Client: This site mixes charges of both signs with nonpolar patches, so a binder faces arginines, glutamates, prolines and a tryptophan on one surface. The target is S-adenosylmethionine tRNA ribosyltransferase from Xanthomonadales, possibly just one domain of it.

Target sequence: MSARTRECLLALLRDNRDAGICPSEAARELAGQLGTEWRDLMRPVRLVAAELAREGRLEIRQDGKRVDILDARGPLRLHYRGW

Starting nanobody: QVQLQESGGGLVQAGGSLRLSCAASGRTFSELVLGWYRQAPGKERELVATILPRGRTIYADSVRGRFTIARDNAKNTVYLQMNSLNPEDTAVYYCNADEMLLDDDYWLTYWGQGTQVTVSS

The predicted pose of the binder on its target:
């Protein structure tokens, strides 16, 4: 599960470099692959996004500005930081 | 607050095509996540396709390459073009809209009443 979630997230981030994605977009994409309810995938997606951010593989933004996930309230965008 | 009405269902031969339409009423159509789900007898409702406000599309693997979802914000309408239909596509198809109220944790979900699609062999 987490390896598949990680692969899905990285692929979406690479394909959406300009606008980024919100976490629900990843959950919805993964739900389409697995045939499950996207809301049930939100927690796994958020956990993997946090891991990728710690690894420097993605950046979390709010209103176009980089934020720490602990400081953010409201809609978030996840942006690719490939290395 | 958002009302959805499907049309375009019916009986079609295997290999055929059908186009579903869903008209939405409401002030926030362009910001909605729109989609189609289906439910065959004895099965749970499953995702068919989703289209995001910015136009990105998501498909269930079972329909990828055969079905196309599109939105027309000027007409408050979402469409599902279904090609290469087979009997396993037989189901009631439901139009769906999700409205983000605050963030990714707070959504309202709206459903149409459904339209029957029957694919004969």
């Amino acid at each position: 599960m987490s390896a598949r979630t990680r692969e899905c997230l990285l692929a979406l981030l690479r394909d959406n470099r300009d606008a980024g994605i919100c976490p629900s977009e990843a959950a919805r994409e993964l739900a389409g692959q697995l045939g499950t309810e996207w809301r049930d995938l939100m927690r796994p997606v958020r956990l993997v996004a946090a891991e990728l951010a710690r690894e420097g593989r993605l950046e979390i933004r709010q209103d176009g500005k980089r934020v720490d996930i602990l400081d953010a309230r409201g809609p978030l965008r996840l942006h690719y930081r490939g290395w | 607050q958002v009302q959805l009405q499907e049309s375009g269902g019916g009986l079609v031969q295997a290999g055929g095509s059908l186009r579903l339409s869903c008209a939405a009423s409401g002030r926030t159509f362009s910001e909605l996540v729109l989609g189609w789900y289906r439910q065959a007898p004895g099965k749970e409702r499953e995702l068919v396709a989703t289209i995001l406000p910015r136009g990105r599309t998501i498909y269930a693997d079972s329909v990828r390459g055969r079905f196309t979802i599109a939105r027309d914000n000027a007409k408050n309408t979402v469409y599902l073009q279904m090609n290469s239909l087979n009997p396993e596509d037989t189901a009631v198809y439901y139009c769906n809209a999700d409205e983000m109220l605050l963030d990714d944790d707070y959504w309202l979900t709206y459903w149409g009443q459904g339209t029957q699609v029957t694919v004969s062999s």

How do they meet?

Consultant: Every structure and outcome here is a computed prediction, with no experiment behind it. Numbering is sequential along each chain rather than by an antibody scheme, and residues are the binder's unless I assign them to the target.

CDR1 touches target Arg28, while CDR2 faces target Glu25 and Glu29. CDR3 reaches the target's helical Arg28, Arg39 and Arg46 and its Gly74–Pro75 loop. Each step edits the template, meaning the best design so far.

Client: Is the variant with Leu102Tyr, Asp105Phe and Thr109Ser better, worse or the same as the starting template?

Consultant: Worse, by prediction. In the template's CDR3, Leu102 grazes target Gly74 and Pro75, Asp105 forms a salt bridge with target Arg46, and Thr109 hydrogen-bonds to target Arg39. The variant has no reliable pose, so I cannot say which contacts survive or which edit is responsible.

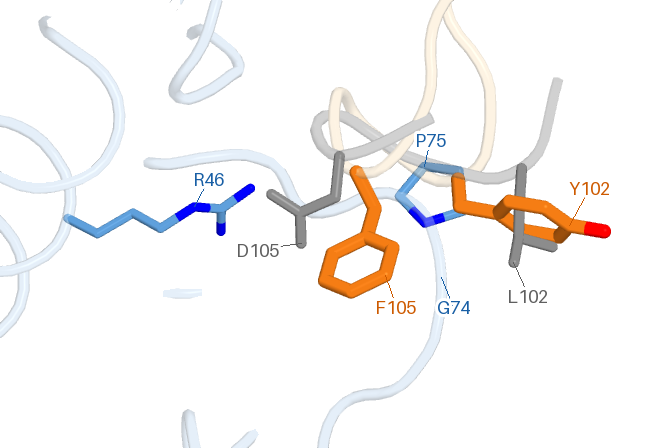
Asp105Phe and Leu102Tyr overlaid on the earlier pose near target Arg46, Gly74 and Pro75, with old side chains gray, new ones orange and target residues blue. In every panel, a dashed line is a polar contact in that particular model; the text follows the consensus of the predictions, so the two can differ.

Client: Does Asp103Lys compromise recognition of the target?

**TO DO:**
Emit the lines of the data above from the one containing "CDR1 touches target" through its final line, both endpoints included. Pictures do not belong in the output.

**WRITTEN REPLY:**
CDR1 touches target Arg28, while CDR2 faces target Glu25 and Glu29. CDR3 reaches the target's helical Arg28, Arg39 and Arg46 and its Gly74–Pro75 loop. Each step edits the template, meaning the best design so far.

Client: Is the variant with Leu102Tyr, Asp105Phe and Thr109Ser better, worse or the same as the starting template?

Consultant: Worse, by prediction. In the template's CDR3, Leu102 grazes target Gly74 and Pro75, Asp105 forms a salt bridge with target Arg46, and Thr109 hydrogen-bonds to target Arg39. The variant has no reliable pose, so I cannot say which contacts survive or which edit is responsible.

Asp105Phe and Leu102Tyr overlaid on the earlier pose near target Arg46, Gly74 and Pro75, with old side chains gray, new ones orange and target residues blue. In every panel, a dashed line is a polar contact in that particular model; the text follows the consensus of the predictions, so the two can differ.

Client: Does Asp103Lys compromise recognition of the target?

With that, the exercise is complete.